→ PROBLEM TO WORK ON
Start at the line with "Biochemist: Our target" in the records below, stop at the line with "16, 4: 038997820079969305940029994570", and return every line in that span exactly, the two end lines included.

→ EXTRACTED INFORMATION
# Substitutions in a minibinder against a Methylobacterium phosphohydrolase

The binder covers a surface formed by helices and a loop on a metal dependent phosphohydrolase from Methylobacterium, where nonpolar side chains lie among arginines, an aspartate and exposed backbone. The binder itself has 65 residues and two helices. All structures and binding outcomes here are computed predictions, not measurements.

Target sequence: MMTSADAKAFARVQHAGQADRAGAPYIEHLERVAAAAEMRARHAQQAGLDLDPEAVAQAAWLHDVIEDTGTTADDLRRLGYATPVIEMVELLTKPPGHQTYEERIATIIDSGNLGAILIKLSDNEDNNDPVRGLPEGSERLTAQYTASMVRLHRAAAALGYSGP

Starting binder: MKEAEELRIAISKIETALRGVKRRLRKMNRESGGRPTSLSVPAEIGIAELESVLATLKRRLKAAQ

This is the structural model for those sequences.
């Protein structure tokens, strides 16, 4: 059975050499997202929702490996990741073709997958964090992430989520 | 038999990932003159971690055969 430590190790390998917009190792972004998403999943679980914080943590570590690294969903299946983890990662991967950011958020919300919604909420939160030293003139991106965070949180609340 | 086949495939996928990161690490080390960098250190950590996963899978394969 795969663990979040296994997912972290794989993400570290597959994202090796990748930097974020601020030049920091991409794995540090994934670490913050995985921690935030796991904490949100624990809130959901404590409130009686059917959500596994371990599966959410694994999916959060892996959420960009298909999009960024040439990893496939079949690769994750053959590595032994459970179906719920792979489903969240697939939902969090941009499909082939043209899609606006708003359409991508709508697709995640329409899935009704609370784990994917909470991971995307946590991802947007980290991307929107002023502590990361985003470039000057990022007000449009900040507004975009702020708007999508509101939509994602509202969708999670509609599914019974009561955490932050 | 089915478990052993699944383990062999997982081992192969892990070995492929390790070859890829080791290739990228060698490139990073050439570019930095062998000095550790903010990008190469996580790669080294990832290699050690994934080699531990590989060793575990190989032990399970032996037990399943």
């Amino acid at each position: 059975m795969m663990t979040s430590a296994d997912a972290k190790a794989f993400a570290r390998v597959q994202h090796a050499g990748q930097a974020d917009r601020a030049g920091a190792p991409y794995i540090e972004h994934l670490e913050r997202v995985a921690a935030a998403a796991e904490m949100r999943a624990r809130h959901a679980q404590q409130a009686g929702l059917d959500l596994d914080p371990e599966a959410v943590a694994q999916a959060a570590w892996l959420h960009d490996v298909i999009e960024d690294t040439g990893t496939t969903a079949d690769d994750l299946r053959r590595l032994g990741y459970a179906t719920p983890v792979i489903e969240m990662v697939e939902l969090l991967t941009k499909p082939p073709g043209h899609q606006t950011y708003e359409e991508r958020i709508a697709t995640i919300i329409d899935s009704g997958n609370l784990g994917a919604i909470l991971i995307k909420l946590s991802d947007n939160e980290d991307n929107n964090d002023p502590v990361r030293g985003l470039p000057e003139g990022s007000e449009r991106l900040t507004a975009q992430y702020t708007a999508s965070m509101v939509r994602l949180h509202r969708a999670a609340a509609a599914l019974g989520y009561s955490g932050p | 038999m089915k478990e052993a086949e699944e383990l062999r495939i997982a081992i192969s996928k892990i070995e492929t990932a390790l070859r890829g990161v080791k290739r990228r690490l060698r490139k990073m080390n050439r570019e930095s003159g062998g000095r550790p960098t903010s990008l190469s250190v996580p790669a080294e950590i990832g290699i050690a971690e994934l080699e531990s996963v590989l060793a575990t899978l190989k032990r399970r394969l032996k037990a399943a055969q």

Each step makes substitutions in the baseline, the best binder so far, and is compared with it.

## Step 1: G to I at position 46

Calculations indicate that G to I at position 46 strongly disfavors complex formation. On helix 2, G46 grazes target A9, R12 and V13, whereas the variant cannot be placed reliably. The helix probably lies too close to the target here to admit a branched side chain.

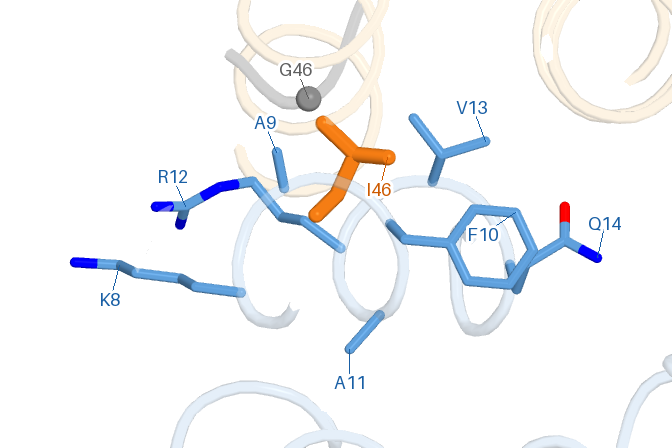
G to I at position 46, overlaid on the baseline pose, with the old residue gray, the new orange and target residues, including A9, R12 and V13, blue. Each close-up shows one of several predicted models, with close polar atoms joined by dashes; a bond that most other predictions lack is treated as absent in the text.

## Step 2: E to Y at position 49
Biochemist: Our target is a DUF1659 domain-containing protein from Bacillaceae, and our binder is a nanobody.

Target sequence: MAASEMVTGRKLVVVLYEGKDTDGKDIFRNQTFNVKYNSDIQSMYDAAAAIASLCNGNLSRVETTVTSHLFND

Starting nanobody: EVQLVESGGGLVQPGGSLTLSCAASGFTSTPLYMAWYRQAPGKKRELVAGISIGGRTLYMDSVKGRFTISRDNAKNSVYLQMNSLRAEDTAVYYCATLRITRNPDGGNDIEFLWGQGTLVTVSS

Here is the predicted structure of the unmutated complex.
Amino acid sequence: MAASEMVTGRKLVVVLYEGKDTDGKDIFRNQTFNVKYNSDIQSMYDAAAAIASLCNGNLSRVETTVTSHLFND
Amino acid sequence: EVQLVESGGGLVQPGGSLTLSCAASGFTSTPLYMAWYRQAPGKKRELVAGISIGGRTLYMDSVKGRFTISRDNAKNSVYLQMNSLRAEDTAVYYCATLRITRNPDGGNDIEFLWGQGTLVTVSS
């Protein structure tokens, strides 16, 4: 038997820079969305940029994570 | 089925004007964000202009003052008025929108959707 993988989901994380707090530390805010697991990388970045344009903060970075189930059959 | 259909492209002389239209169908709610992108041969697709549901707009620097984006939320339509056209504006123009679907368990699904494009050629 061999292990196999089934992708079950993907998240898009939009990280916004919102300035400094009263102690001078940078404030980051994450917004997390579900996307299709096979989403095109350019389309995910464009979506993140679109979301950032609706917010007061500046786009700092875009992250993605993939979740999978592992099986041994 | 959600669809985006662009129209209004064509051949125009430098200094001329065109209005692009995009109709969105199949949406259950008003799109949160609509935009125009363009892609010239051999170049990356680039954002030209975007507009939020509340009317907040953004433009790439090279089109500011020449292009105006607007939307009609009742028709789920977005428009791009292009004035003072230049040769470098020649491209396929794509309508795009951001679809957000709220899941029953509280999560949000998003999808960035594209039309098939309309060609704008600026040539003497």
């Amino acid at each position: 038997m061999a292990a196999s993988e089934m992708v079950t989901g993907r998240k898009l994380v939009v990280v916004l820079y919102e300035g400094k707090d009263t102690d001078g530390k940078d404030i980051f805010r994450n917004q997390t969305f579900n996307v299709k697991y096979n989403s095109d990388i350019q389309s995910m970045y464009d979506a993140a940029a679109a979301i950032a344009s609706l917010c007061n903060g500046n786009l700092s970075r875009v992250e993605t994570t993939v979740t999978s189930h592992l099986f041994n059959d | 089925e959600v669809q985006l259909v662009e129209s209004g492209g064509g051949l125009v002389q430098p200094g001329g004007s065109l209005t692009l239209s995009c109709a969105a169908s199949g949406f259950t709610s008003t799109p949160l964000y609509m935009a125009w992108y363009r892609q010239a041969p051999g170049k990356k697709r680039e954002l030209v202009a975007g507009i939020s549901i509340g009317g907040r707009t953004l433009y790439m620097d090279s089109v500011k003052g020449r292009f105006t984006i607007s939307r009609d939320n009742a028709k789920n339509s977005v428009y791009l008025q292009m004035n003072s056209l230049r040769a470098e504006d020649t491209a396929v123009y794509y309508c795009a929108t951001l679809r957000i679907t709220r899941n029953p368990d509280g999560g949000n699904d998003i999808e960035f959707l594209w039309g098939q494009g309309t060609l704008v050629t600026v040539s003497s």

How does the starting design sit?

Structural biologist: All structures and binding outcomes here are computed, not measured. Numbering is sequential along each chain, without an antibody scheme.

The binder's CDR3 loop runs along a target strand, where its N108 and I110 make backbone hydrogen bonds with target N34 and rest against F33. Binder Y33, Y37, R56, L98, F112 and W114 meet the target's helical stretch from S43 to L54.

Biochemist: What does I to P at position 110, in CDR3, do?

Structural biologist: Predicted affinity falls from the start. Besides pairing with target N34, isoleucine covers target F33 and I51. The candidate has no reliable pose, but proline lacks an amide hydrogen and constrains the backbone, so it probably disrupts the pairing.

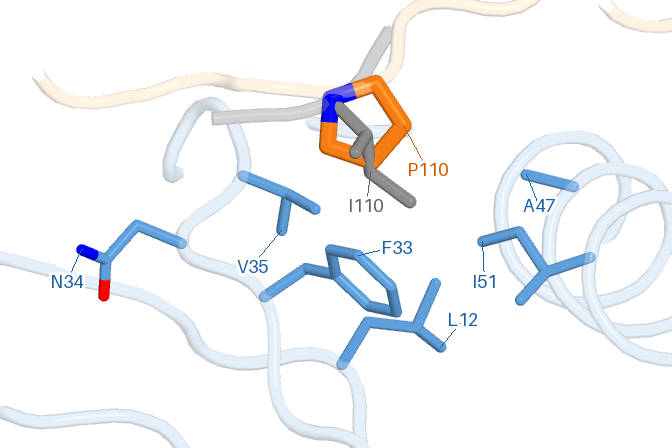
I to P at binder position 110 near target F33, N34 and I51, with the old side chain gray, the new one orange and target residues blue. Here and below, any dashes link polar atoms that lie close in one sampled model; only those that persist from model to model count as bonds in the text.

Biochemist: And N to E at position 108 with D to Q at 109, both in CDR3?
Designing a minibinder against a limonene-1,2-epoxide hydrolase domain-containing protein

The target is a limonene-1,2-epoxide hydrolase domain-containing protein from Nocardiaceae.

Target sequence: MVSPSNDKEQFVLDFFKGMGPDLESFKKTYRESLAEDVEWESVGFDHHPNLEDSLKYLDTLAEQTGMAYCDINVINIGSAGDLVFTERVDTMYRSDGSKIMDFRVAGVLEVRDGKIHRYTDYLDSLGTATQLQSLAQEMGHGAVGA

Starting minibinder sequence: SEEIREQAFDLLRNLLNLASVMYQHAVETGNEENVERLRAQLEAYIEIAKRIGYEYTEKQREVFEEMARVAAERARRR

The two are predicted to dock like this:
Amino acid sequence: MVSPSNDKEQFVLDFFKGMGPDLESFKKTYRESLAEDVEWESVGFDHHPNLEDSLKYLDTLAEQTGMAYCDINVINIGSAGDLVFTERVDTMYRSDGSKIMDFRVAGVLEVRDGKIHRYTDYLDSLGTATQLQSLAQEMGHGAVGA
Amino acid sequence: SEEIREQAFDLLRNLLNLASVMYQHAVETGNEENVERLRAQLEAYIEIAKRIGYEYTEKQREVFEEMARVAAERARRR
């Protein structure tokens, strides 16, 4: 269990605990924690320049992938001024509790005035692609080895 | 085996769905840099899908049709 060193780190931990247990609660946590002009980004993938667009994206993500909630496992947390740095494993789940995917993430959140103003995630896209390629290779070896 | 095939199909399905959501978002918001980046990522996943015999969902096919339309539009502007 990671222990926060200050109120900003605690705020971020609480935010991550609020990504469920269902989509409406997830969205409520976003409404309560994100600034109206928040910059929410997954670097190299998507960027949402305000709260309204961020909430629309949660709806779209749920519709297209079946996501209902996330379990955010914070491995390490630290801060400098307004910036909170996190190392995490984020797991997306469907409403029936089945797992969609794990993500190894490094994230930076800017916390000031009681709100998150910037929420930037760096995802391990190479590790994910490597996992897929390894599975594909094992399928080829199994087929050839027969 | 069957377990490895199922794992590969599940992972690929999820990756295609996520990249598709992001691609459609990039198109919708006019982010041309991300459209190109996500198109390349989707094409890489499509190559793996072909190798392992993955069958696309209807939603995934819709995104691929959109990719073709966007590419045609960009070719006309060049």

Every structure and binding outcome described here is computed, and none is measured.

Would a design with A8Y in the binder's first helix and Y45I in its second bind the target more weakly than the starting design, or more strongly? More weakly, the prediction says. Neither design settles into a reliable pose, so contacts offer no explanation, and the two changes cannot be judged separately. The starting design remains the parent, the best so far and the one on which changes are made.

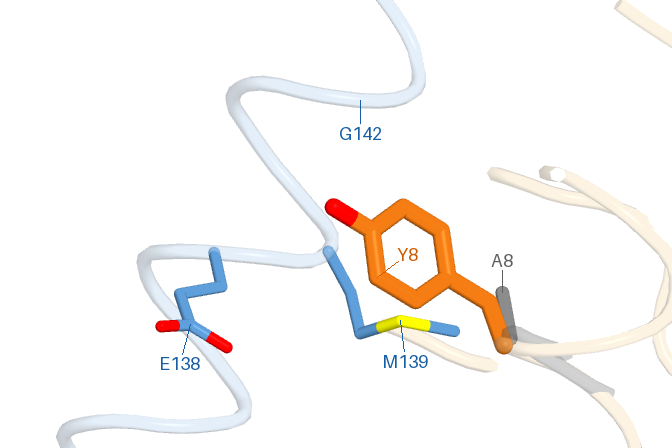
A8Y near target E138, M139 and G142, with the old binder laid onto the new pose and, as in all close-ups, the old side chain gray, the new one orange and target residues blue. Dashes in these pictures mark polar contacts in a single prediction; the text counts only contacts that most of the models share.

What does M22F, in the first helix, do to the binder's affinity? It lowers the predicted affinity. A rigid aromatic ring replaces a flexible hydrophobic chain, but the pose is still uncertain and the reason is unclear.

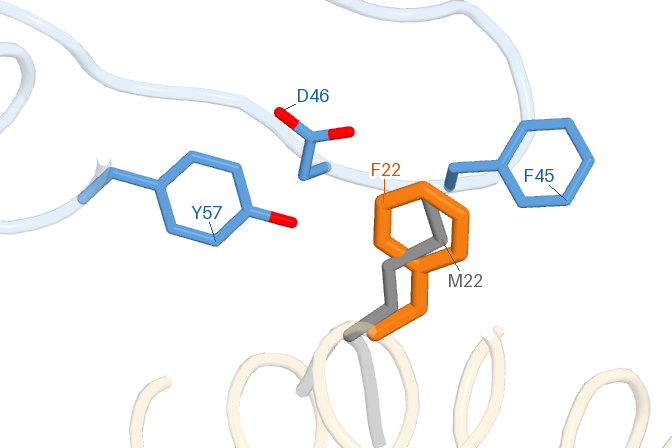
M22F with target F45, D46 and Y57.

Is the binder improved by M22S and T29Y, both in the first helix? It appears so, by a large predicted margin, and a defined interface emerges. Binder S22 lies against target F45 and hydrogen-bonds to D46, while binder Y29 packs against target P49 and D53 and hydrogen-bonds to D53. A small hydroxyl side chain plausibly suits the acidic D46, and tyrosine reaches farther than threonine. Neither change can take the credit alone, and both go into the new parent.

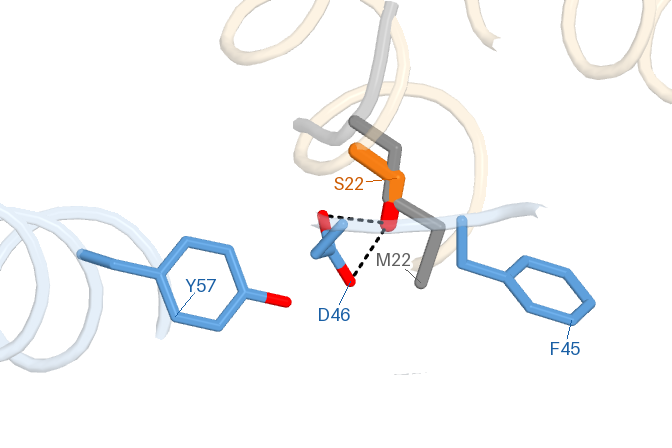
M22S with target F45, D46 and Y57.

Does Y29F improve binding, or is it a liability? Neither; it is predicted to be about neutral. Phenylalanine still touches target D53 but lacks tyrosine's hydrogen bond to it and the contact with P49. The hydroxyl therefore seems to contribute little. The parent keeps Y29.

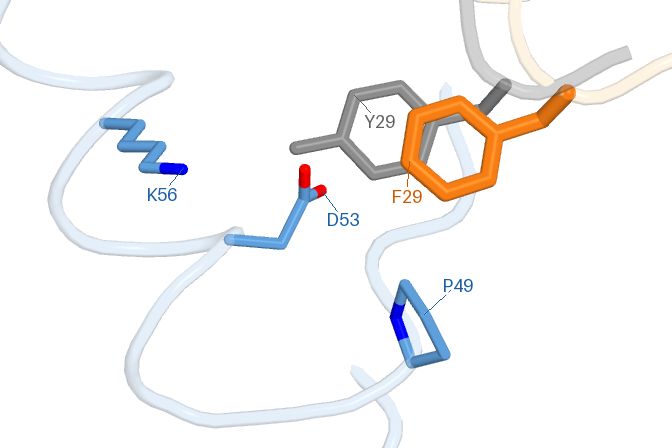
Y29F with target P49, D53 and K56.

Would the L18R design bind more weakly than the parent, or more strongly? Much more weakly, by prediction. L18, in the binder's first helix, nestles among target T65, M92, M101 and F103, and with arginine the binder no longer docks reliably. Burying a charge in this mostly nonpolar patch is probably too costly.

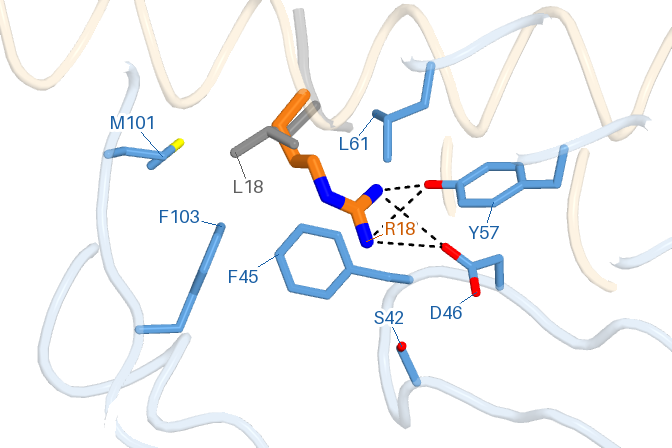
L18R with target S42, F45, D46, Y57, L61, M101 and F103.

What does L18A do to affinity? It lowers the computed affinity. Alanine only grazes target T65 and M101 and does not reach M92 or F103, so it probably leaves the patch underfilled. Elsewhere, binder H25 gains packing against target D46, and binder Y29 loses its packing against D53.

→ REPLY TO THE TASK
Biochemist: Our target is a DUF1659 domain-containing protein from Bacillaceae, and our binder is a nanobody.

Target sequence: MAASEMVTGRKLVVVLYEGKDTDGKDIFRNQTFNVKYNSDIQSMYDAAAAIASLCNGNLSRVETTVTSHLFND

Starting nanobody: EVQLVESGGGLVQPGGSLTLSCAASGFTSTPLYMAWYRQAPGKKRELVAGISIGGRTLYMDSVKGRFTISRDNAKNSVYLQMNSLRAEDTAVYYCATLRITRNPDGGNDIEFLWGQGTLVTVSS

Here is the predicted structure of the unmutated complex.
Amino acid sequence: MAASEMVTGRKLVVVLYEGKDTDGKDIFRNQTFNVKYNSDIQSMYDAAAAIASLCNGNLSRVETTVTSHLFND
Amino acid sequence: EVQLVESGGGLVQPGGSLTLSCAASGFTSTPLYMAWYRQAPGKKRELVAGISIGGRTLYMDSVKGRFTISRDNAKNSVYLQMNSLRAEDTAVYYCATLRITRNPDGGNDIEFLWGQGTLVTVSS
């Protein structure tokens, strides 16, 4: 038997820079969305940029994570 | 089925004007964000202009003052008025929108959707 993988989901994380707090530390805010697991990388970045344009903060970075189930059959 | 259909492209002389239209169908709610992108041969697709549901707009620097984006939320339509056209504006123009679907368990699904494009050629 061999292990196999089934992708079950993907998240898009939009990280916004919102300035400094009263102690001078940078404030980051994450917004997390579900996307299709096979989403095109350019389309995910464009979506993140679109979301950032609706917010007061500046786009700092875009992250993605993939979740999978592992099986041994 | 959600669809985006662009129209209004064509051949125009430098200094001329065109209005692009995009109709969105199949949406259950008003799109949160609509935009125009363009892609010239051999170049990356680039954002030209975007507009939020509340009317907040953004433009790439090279089109500011020449292009105006607007939307009609009742028709789920977005428009791009292009004035003072230049040769470098020649491209396929794509309508795009951001679809957000709220899941029953509280999560949000998003999808960035594209039309098939309309060609704008600026040539003497």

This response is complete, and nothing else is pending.